AIM OF THE EXERCISE: Beginning with the opening line, set down each line of the material below exactly, stopping once the line with "In silico complex, binder" is done.
------------------------------------------------
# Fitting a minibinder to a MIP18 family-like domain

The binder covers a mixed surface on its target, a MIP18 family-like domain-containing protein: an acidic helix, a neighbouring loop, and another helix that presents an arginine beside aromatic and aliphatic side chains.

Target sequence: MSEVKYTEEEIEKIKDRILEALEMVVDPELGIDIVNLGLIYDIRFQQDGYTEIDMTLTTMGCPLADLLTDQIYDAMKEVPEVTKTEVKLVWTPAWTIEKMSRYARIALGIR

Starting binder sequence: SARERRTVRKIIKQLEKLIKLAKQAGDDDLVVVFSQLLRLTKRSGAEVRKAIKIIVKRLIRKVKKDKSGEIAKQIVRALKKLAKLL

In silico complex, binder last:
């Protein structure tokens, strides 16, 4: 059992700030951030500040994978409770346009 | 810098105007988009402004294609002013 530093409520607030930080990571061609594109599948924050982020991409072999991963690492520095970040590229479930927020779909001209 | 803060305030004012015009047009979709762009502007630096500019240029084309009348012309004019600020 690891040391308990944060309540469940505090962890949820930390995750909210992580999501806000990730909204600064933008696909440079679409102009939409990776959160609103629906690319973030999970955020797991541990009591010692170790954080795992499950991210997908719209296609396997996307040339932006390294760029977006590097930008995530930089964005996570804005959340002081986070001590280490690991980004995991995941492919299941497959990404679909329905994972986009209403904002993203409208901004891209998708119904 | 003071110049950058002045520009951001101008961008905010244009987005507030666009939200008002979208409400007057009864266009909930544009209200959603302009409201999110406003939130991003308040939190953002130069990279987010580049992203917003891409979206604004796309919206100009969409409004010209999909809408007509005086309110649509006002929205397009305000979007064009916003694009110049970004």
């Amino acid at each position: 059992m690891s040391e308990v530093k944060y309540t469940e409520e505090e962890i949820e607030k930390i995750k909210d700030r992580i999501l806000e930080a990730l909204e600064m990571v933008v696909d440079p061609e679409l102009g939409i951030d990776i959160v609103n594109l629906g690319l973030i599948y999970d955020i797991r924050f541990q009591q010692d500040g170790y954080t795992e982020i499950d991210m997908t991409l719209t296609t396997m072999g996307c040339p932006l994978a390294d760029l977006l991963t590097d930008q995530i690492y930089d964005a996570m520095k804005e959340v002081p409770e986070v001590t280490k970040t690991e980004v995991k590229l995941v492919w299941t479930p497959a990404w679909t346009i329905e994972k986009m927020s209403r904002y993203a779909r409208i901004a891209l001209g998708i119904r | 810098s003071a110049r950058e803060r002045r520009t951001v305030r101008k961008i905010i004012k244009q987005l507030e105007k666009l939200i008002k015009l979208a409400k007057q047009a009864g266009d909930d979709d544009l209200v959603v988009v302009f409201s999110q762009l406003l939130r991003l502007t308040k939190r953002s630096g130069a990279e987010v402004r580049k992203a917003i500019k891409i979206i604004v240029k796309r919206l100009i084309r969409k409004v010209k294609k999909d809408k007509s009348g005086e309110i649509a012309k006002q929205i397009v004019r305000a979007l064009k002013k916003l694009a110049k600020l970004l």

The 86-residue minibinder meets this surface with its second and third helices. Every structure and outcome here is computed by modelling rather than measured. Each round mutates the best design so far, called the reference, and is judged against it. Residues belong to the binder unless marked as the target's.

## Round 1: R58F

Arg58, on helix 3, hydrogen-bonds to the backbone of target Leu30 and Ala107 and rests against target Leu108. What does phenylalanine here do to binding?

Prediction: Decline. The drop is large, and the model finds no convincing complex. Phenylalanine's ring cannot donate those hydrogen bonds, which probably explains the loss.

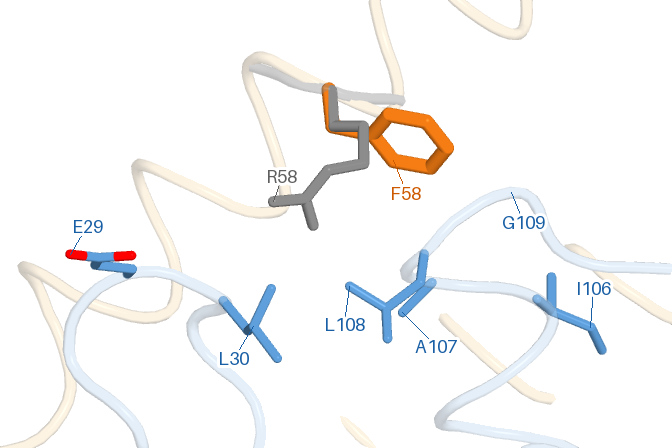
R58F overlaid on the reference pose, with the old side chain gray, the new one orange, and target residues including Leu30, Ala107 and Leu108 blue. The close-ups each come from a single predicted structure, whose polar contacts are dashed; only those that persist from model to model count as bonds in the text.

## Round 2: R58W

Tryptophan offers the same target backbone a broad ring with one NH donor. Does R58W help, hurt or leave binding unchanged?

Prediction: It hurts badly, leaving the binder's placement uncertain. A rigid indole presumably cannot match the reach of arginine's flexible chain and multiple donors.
------------------------------------------------
ANSWER SPACE:
# Fitting a minibinder to a MIP18 family-like domain

The binder covers a mixed surface on its target, a MIP18 family-like domain-containing protein: an acidic helix, a neighbouring loop, and another helix that presents an arginine beside aromatic and aliphatic side chains.

Target sequence: MSEVKYTEEEIEKIKDRILEALEMVVDPELGIDIVNLGLIYDIRFQQDGYTEIDMTLTTMGCPLADLLTDQIYDAMKEVPEVTKTEVKLVWTPAWTIEKMSRYARIALGIR

Starting binder sequence: SARERRTVRKIIKQLEKLIKLAKQAGDDDLVVVFSQLLRLTKRSGAEVRKAIKIIVKRLIRKVKKDKSGEIAKQIVRALKKLAKLL

In silico complex, binder last:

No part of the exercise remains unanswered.